State prosecutors concede there’s no evidence Paey ever sold or gave his medication away. Nevertheless, under draconian drug-war statutes, these prosecutors could pursue distribution charges against him based solely on the amount of medication he possessed (the unauthorized possession of as few as 60 tablets of some pain medications can qualify a person as a “drug trafficker”).

After three trials, Richard Paey was convicted and put in prison for 25 years, effectively a life sentence for someone in his condition. Ironically, the state of Florida now pays for a morphine pump connected to Paey’s spine which delivers the same class of medication at the same doses the state of Florida told him wasn’t necessary, and put him in prison for trying to obtain.

Prosecutors originally offered Paey a plea bargain that would have helped him avoid jail time, but Paey refused, insisting that (a) he did nothing wrong, and (b) even if he had, it shouldn’t be a crime to seek relief from chronic pain. Paey feared that a plea would make other doctors in the state more reluctant to treat pain than they already were.

Publicly, Paey’s prosecutors have conceded that the 25-year sentence was excessive, yet they insist that Paey himself is to blame, citing his refusal to accept a plea agreement. The chilling implication: Paey is serving prison time for drug distribution not because he’s guilty of actually distributing drugs — the state admits as much — but because he insisted on exercising his constitutionally-protected right to a jury trial.

Earlier this year, New York Times columnist John Tierney flew to Florida to interview Paey for a story that ran on July 19. Tierney’s column was sympathetic to Paey’s plight, and sharply critical of the state of Florida.

There is now strong evidence that the state of Florida and prison officials retaliated against Paey for speaking with Tierney. Two weeks after the interview, Paey was moved to a prison facility more than two hours from his wife and family. He was then moved even farther away, some 170 miles, to the Tomoka Correctional Institution near Daytona Beach. Sympathetic prison officials, other inmates, and medical staff have since told Paey he was moved away from his family because the guard who sat in on his interview with Tierney had complained to prison authorities about what Paey had revealed to the journalist.

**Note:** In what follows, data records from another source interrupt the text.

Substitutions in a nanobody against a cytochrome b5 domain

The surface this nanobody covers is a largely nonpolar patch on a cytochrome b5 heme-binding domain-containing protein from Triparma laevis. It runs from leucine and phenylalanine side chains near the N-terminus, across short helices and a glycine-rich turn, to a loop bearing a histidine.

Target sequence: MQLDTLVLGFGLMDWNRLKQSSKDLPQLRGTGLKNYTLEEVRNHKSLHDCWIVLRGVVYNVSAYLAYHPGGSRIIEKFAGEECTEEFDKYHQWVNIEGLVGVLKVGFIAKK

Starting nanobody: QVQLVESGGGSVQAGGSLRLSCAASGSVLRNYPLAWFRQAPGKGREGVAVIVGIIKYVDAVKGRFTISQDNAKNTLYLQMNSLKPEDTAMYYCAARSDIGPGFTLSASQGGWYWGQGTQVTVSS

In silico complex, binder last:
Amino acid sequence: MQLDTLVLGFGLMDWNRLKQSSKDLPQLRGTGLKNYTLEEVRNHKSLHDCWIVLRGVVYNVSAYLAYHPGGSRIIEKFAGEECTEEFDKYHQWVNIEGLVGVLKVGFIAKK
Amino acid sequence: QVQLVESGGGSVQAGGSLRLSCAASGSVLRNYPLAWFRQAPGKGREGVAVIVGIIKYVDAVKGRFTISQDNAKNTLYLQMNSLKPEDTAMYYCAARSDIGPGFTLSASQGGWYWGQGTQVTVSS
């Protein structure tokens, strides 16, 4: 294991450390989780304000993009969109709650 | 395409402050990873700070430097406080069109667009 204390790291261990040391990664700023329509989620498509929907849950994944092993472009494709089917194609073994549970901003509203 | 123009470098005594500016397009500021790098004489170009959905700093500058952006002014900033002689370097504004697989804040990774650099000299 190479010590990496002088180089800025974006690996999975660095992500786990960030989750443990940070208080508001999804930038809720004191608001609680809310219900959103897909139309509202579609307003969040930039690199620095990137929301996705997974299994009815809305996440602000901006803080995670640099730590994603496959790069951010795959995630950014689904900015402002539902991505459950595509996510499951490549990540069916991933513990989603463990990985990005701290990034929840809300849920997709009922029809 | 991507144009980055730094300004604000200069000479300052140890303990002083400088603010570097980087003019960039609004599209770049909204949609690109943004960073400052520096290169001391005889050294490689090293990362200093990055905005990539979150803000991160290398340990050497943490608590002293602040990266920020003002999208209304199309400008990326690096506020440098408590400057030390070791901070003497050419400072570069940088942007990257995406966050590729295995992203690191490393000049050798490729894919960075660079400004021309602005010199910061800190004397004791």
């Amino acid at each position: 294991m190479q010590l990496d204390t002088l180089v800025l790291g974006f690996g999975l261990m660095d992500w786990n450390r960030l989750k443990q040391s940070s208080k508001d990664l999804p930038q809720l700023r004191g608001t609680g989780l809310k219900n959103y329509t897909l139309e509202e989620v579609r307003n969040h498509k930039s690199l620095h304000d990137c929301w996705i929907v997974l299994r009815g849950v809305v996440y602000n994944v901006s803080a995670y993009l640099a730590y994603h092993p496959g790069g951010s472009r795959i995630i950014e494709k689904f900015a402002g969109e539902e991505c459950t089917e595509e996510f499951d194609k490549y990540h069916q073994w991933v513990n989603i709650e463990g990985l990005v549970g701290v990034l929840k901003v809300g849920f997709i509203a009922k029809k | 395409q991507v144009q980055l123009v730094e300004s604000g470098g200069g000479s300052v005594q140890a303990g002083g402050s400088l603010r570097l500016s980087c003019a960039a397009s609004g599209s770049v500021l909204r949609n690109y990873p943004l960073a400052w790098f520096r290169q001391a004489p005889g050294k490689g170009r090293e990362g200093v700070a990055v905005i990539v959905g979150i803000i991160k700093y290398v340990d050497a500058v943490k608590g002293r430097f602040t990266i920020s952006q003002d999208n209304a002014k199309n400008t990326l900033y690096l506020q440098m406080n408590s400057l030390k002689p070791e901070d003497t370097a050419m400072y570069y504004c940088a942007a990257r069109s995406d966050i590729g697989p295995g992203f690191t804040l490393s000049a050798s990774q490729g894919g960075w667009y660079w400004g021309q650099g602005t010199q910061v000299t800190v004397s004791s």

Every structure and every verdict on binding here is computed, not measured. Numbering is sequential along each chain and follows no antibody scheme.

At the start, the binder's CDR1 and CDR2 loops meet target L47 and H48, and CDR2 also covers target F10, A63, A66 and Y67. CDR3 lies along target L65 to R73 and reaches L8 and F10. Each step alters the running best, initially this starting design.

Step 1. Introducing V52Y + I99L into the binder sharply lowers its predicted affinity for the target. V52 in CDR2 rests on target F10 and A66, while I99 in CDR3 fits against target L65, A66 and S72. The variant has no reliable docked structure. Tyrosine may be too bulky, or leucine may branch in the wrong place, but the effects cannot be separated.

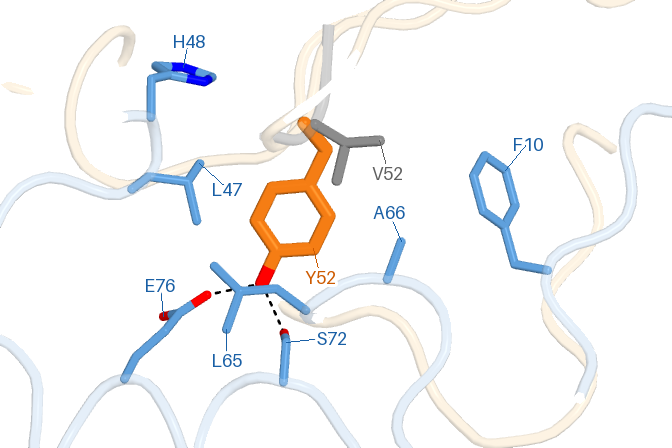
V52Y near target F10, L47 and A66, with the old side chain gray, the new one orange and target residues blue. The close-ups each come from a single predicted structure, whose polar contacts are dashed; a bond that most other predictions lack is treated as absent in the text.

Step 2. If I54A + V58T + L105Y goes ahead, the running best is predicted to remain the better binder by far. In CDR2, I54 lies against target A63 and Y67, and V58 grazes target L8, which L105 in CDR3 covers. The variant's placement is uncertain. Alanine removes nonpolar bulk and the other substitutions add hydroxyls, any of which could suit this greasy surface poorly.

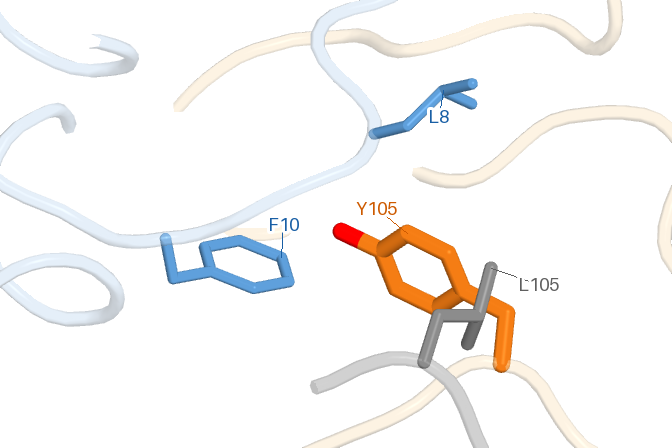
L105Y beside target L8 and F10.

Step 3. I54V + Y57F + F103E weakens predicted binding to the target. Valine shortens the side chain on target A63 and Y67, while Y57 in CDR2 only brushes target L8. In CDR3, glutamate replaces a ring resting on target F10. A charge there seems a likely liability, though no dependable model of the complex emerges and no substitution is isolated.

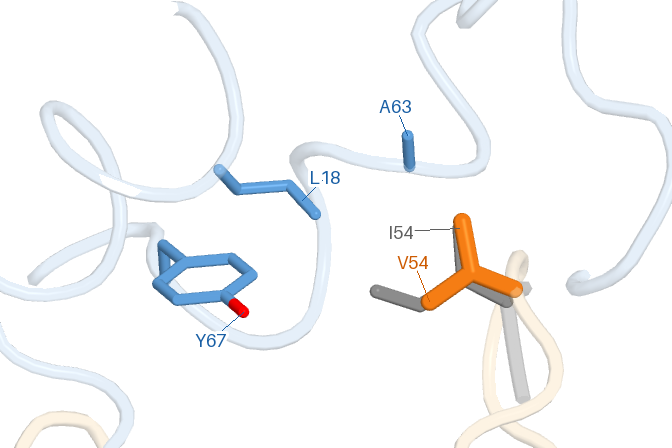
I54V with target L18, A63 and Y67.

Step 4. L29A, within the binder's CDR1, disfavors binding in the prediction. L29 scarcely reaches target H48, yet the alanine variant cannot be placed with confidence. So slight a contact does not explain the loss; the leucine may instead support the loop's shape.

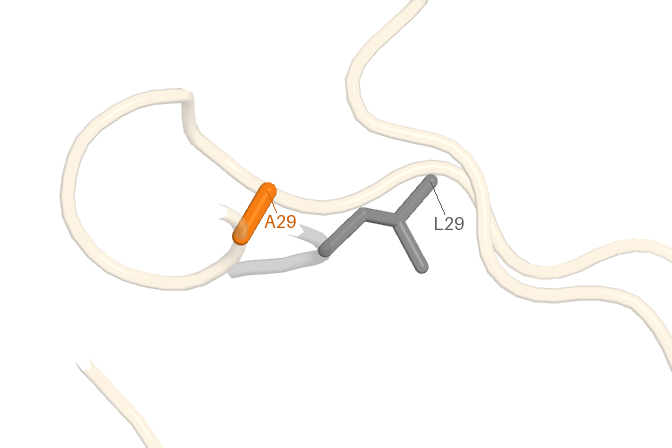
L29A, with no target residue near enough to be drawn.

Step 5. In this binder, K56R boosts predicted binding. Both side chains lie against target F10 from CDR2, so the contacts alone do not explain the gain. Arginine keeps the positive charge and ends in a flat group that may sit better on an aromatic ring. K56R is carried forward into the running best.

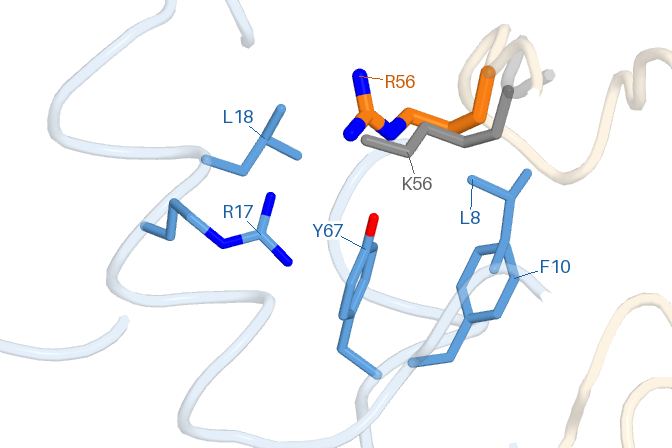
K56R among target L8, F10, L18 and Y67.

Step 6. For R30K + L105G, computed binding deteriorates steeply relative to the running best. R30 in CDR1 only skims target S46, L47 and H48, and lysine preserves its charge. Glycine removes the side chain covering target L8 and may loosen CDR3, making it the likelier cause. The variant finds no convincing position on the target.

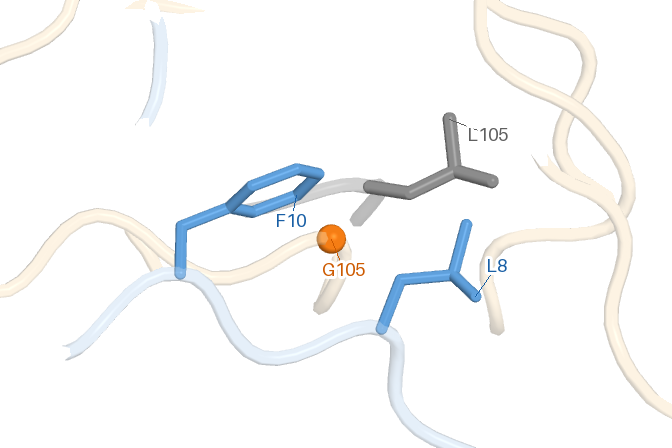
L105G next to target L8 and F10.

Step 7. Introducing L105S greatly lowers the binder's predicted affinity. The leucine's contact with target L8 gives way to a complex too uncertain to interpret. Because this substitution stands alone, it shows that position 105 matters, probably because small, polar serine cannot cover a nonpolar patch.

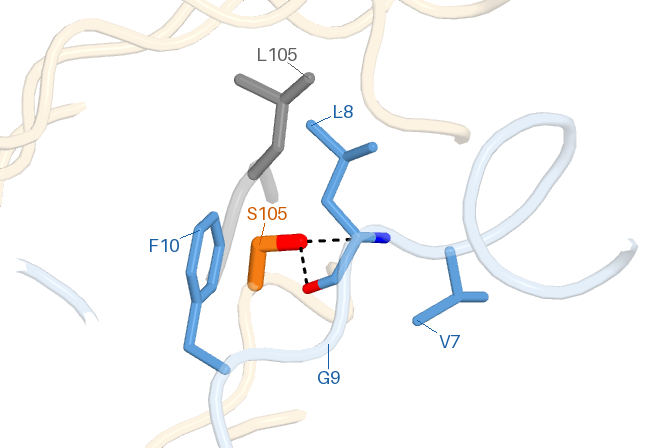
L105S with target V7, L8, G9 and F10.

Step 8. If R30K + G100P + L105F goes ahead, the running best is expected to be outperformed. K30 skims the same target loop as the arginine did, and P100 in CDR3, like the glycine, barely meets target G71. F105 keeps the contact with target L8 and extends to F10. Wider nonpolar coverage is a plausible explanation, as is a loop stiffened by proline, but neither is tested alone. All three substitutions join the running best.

At about the same time, prison medical staff told Paey that the state of Florida had refused to give permission for them to refill his morphine pump. For Paey, this information was the equivalent of a death sentence. The state of Florida left him to agonize for weeks before finally authorizing the refill, the day before his pump was scheduled to run dry. Here again, Paey has since been given strong reason to believe that the threat to withhold his medication was in retaliation for relaying his story to the New York Times.

Two activist groups representing pain patients — the Pain Relief Network and the November Coalition — have begun a campaign urging Governor Jeb Bush to grant Richard Paey a pardon. Governor Bush should hear them out. Richard Paey is not a criminal. He isn’t a threat to anyone. He’s a tragic figure who has become a political prisoner of America’s allegiance to zero-tolerance drug prohibition.

The Paey case has already cast a good deal of shame on the state of Florida. Just how much more shame his story brings to the state depends on whether political leaders move to rectify his plight, or rather choose simply to ignore him, and continue to intimidate him into spending the rest of his 25-year prison term in silence.

Governor Bush should free Richard Paey. And Florida lawmakers should pass reforms to ensure that drug-war fanaticism no longer prevents sick people from getting the medication they need.